Work instruction
Would you set down the data that follows, word for word, without any pictures?

■ ■ ■ ■

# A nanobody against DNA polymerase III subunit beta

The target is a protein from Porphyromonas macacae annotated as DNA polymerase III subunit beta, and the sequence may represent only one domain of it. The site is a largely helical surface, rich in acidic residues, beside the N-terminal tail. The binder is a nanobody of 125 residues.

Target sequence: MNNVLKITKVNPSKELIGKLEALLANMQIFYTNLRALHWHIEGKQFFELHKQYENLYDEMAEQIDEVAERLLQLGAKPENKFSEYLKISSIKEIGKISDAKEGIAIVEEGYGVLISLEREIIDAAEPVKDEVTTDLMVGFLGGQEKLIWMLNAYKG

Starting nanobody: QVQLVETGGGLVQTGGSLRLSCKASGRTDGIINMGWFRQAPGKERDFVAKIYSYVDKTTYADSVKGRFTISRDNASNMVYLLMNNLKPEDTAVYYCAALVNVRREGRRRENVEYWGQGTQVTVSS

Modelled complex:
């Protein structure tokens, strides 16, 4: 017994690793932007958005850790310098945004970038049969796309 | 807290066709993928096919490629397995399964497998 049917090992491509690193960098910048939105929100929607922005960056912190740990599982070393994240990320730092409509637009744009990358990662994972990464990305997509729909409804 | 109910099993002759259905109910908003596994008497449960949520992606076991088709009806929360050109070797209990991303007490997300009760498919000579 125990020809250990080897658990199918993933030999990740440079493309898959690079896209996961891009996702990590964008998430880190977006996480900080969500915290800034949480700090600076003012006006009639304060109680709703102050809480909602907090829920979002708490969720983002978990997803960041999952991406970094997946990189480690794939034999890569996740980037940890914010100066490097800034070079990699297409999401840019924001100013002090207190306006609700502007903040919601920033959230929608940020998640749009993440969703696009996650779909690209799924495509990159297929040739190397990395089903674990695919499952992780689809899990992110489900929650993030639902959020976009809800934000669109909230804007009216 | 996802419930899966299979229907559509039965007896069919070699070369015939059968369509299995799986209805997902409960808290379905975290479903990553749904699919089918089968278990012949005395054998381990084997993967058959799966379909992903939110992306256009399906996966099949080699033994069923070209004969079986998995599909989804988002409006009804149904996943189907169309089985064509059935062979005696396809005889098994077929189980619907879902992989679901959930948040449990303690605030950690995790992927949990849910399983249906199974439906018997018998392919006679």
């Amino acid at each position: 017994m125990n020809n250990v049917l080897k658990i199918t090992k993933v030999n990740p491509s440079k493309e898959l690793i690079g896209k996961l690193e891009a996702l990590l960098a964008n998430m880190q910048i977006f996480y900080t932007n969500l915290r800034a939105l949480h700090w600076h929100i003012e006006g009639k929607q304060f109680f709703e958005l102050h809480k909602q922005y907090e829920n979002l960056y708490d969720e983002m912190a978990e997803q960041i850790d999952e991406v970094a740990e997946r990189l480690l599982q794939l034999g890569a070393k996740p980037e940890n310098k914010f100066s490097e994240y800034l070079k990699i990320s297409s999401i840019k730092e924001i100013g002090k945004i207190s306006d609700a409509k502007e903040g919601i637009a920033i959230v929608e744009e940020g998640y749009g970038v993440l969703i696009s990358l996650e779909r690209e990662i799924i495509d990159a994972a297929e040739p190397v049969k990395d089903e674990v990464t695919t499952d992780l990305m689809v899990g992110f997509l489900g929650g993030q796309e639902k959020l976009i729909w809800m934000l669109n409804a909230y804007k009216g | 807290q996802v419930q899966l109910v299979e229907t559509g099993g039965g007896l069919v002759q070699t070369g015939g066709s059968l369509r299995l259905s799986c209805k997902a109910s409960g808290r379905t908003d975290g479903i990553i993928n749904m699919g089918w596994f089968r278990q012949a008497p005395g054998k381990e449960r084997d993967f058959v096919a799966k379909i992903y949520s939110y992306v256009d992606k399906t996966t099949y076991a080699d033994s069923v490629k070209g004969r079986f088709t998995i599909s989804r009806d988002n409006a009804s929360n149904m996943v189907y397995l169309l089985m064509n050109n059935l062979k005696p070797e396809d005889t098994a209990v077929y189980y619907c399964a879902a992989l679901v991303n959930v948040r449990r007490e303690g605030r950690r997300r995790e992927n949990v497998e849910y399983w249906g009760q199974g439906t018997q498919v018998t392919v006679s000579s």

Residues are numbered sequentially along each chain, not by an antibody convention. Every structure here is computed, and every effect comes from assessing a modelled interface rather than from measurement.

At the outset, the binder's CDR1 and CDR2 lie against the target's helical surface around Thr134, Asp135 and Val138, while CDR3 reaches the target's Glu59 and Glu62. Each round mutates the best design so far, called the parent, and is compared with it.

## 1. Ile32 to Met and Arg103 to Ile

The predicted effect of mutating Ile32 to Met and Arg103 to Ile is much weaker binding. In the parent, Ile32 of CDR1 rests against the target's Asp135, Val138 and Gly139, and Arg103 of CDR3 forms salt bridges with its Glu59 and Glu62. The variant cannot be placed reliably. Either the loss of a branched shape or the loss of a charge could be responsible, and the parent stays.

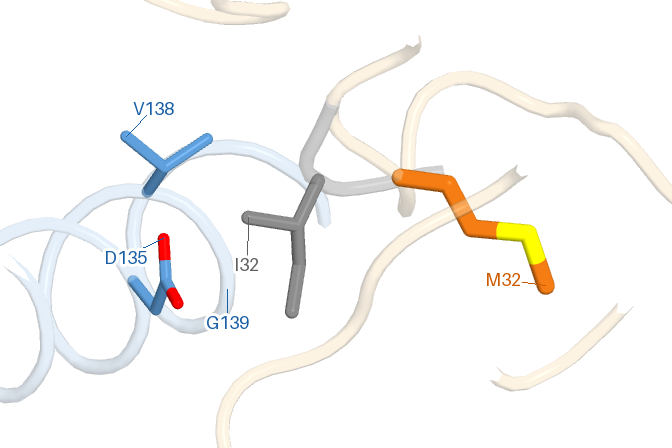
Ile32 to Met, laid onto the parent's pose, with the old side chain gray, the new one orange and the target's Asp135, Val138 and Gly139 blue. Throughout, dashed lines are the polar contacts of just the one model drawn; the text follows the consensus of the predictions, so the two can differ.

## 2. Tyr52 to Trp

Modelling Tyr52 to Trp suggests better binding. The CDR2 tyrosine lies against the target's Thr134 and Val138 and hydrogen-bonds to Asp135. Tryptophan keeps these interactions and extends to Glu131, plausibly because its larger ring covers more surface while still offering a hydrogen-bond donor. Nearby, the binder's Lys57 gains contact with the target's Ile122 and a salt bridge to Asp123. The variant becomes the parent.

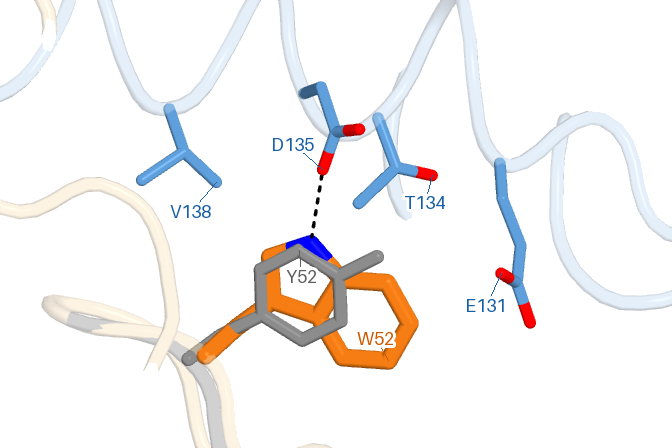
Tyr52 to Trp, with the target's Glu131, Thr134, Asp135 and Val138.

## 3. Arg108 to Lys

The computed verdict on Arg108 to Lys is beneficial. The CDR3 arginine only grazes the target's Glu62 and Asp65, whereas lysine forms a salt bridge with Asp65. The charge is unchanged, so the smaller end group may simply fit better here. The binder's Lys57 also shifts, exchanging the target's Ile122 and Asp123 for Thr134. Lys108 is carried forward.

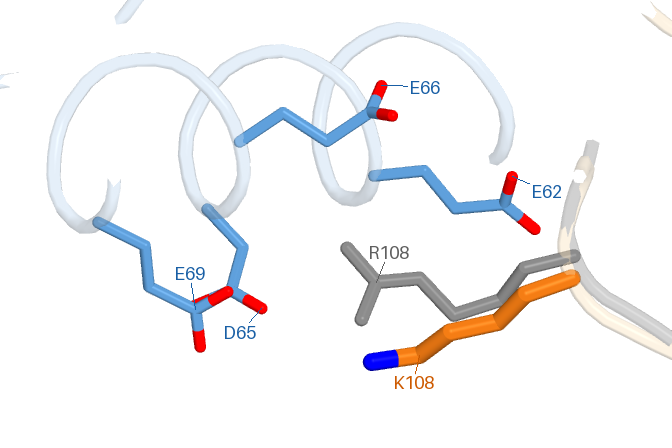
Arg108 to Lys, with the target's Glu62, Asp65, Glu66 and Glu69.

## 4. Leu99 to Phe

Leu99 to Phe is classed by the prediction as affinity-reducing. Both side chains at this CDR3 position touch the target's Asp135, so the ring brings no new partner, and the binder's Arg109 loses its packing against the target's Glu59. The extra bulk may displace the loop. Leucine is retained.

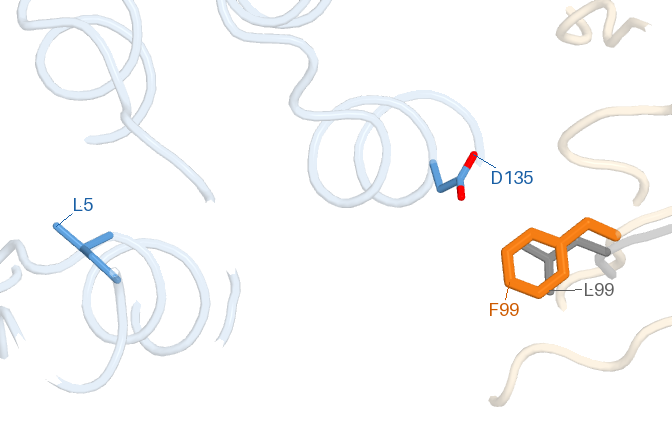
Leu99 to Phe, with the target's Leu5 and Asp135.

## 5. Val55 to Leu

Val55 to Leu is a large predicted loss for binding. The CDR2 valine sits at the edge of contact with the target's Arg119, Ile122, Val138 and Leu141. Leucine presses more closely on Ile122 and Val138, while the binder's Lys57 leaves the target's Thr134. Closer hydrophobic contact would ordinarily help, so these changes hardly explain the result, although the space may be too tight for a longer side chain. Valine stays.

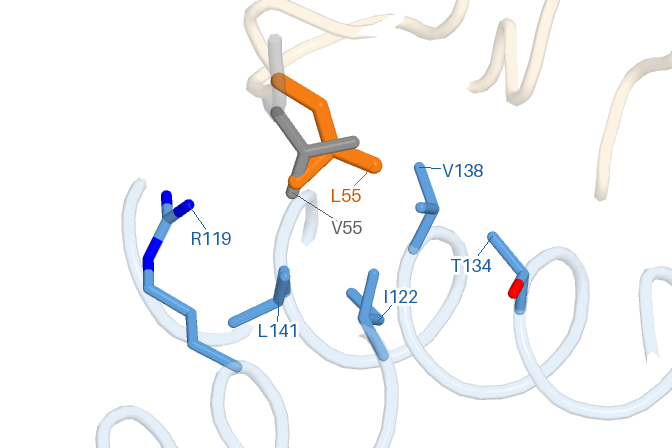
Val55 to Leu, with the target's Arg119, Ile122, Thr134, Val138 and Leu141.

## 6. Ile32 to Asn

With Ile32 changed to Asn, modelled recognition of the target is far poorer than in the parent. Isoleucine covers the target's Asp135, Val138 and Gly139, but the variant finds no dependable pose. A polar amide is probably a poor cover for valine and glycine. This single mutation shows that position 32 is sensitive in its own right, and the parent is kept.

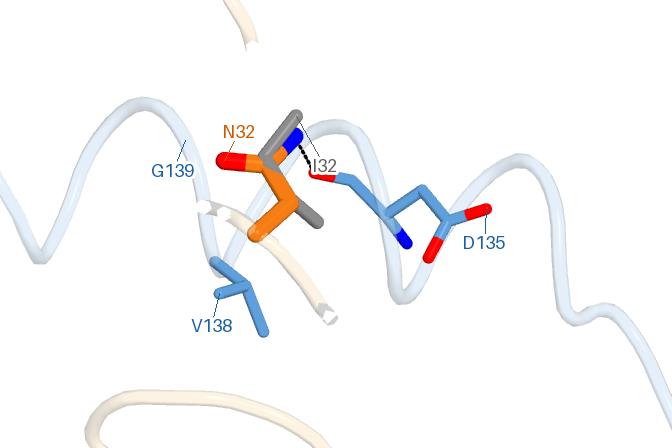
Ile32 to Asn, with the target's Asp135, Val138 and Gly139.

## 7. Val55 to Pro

■ ■ ■ ■

Answer space
# A nanobody against DNA polymerase III subunit beta

The target is a protein from Porphyromonas macacae annotated as DNA polymerase III subunit beta, and the sequence may represent only one domain of it. The site is a largely helical surface, rich in acidic residues, beside the N-terminal tail. The binder is a nanobody of 125 residues.

Target sequence: MNNVLKITKVNPSKELIGKLEALLANMQIFYTNLRALHWHIEGKQFFELHKQYENLYDEMAEQIDEVAERLLQLGAKPENKFSEYLKISSIKEIGKISDAKEGIAIVEEGYGVLISLEREIIDAAEPVKDEVTTDLMVGFLGGQEKLIWMLNAYKG

Starting nanobody: QVQLVETGGGLVQTGGSLRLSCKASGRTDGIINMGWFRQAPGKERDFVAKIYSYVDKTTYADSVKGRFTISRDNASNMVYLLMNNLKPEDTAVYYCAALVNVRREGRRRENVEYWGQGTQVTVSS

Modelled complex:
């Protein structure tokens, strides 16, 4: 017994690793932007958005850790310098945004970038049969796309 | 807290066709993928096919490629397995399964497998 049917090992491509690193960098910048939105929100929607922005960056912190740990599982070393994240990320730092409509637009744009990358990662994972990464990305997509729909409804 | 109910099993002759259905109910908003596994008497449960949520992606076991088709009806929360050109070797209990991303007490997300009760498919000579 125990020809250990080897658990199918993933030999990740440079493309898959690079896209996961891009996702990590964008998430880190977006996480900080969500915290800034949480700090600076003012006006009639304060109680709703102050809480909602907090829920979002708490969720983002978990997803960041999952991406970094997946990189480690794939034999890569996740980037940890914010100066490097800034070079990699297409999401840019924001100013002090207190306006609700502007903040919601920033959230929608940020998640749009993440969703696009996650779909690209799924495509990159297929040739190397990395089903674990695919499952992780689809899990992110489900929650993030639902959020976009809800934000669109909230804007009216 | 996802419930899966299979229907559509039965007896069919070699070369015939059968369509299995799986209805997902409960808290379905975290479903990553749904699919089918089968278990012949005395054998381990084997993967058959799966379909992903939110992306256009399906996966099949080699033994069923070209004969079986998995599909989804988002409006009804149904996943189907169309089985064509059935062979005696396809005889098994077929189980619907879902992989679901959930948040449990303690605030950690995790992927949990849910399983249906199974439906018997018998392919006679």
């Amino acid at each position: 017994m125990n020809n250990v049917l080897k658990i199918t090992k993933v030999n990740p491509s440079k493309e898959l690793i690079g896209k996961l690193e891009a996702l990590l960098a964008n998430m880190q910048i977006f996480y900080t932007n969500l915290r800034a939105l949480h700090w600076h929100i003012e006006g009639k929607q304060f109680f709703e958005l102050h809480k909602q922005y907090e829920n979002l960056y708490d969720e983002m912190a978990e997803q960041i850790d999952e991406v970094a740990e997946r990189l480690l599982q794939l034999g890569a070393k996740p980037e940890n310098k914010f100066s490097e994240y800034l070079k990699i990320s297409s999401i840019k730092e924001i100013g002090k945004i207190s306006d609700a409509k502007e903040g919601i637009a920033i959230v929608e744009e940020g998640y749009g970038v993440l969703i696009s990358l996650e779909r690209e990662i799924i495509d990159a994972a297929e040739p190397v049969k990395d089903e674990v990464t695919t499952d992780l990305m689809v899990g992110f997509l489900g929650g993030q796309e639902k959020l976009i729909w809800m934000l669109n409804a909230y804007k009216g | 807290q996802v419930q899966l109910v299979e229907t559509g099993g039965g007896l069919v002759q070699t070369g015939g066709s059968l369509r299995l259905s799986c209805k997902a109910s409960g808290r379905t908003d975290g479903i990553i993928n749904m699919g089918w596994f089968r278990q012949a008497p005395g054998k381990e449960r084997d993967f058959v096919a799966k379909i992903y949520s939110y992306v256009d992606k399906t996966t099949y076991a080699d033994s069923v490629k070209g004969r079986f088709t998995i599909s989804r009806d988002n409006a009804s929360n149904m996943v189907y397995l169309l089985m064509n050109n059935l062979k005696p070797e396809d005889t098994a209990v077929y189980y619907c399964a879902a992989l679901v991303n959930v948040r449990r007490e303690g605030r950690r997300r995790e992927n949990v497998e849910y399983w249906g009760q199974g439906t018997q498919v018998t392919v006679s000579s």

Residues are numbered sequentially along each chain, not by an antibody convention. Every structure here is computed, and every effect comes from assessing a modelled interface rather than from measurement.

At the outset, the binder's CDR1 and CDR2 lie against the target's helical surface around Thr134, Asp135 and Val138, while CDR3 reaches the target's Glu59 and Glu62. Each round mutates the best design so far, called the parent, and is compared with it.

## 1. Ile32 to Met and Arg103 to Ile

The predicted effect of mutating Ile32 to Met and Arg103 to Ile is much weaker binding. In the parent, Ile32 of CDR1 rests against the target's Asp135, Val138 and Gly139, and Arg103 of CDR3 forms salt bridges with its Glu59 and Glu62. The variant cannot be placed reliably. Either the loss of a branched shape or the loss of a charge could be responsible, and the parent stays.

Ile32 to Met, laid onto the parent's pose, with the old side chain gray, the new one orange and the target's Asp135, Val138 and Gly139 blue. Throughout, dashed lines are the polar contacts of just the one model drawn; the text follows the consensus of the predictions, so the two can differ.

## 2. Tyr52 to Trp

Modelling Tyr52 to Trp suggests better binding. The CDR2 tyrosine lies against the target's Thr134 and Val138 and hydrogen-bonds to Asp135. Tryptophan keeps these interactions and extends to Glu131, plausibly because its larger ring covers more surface while still offering a hydrogen-bond donor. Nearby, the binder's Lys57 gains contact with the target's Ile122 and a salt bridge to Asp123. The variant becomes the parent.

Tyr52 to Trp, with the target's Glu131, Thr134, Asp135 and Val138.

## 3. Arg108 to Lys

The computed verdict on Arg108 to Lys is beneficial. The CDR3 arginine only grazes the target's Glu62 and Asp65, whereas lysine forms a salt bridge with Asp65. The charge is unchanged, so the smaller end group may simply fit better here. The binder's Lys57 also shifts, exchanging the target's Ile122 and Asp123 for Thr134. Lys108 is carried forward.

Arg108 to Lys, with the target's Glu62, Asp65, Glu66 and Glu69.

## 4. Leu99 to Phe

Leu99 to Phe is classed by the prediction as affinity-reducing. Both side chains at this CDR3 position touch the target's Asp135, so the ring brings no new partner, and the binder's Arg109 loses its packing against the target's Glu59. The extra bulk may displace the loop. Leucine is retained.

Leu99 to Phe, with the target's Leu5 and Asp135.

## 5. Val55 to Leu

Val55 to Leu is a large predicted loss for binding. The CDR2 valine sits at the edge of contact with the target's Arg119, Ile122, Val138 and Leu141. Leucine presses more closely on Ile122 and Val138, while the binder's Lys57 leaves the target's Thr134. Closer hydrophobic contact would ordinarily help, so these changes hardly explain the result, although the space may be too tight for a longer side chain. Valine stays.

Val55 to Leu, with the target's Arg119, Ile122, Thr134, Val138 and Leu141.

## 6. Ile32 to Asn

With Ile32 changed to Asn, modelled recognition of the target is far poorer than in the parent. Isoleucine covers the target's Asp135, Val138 and Gly139, but the variant finds no dependable pose. A polar amide is probably a poor cover for valine and glycine. This single mutation shows that position 32 is sensitive in its own right, and the parent is kept.

Ile32 to Asn, with the target's Asp135, Val138 and Gly139.

## 7. Val55 to Pro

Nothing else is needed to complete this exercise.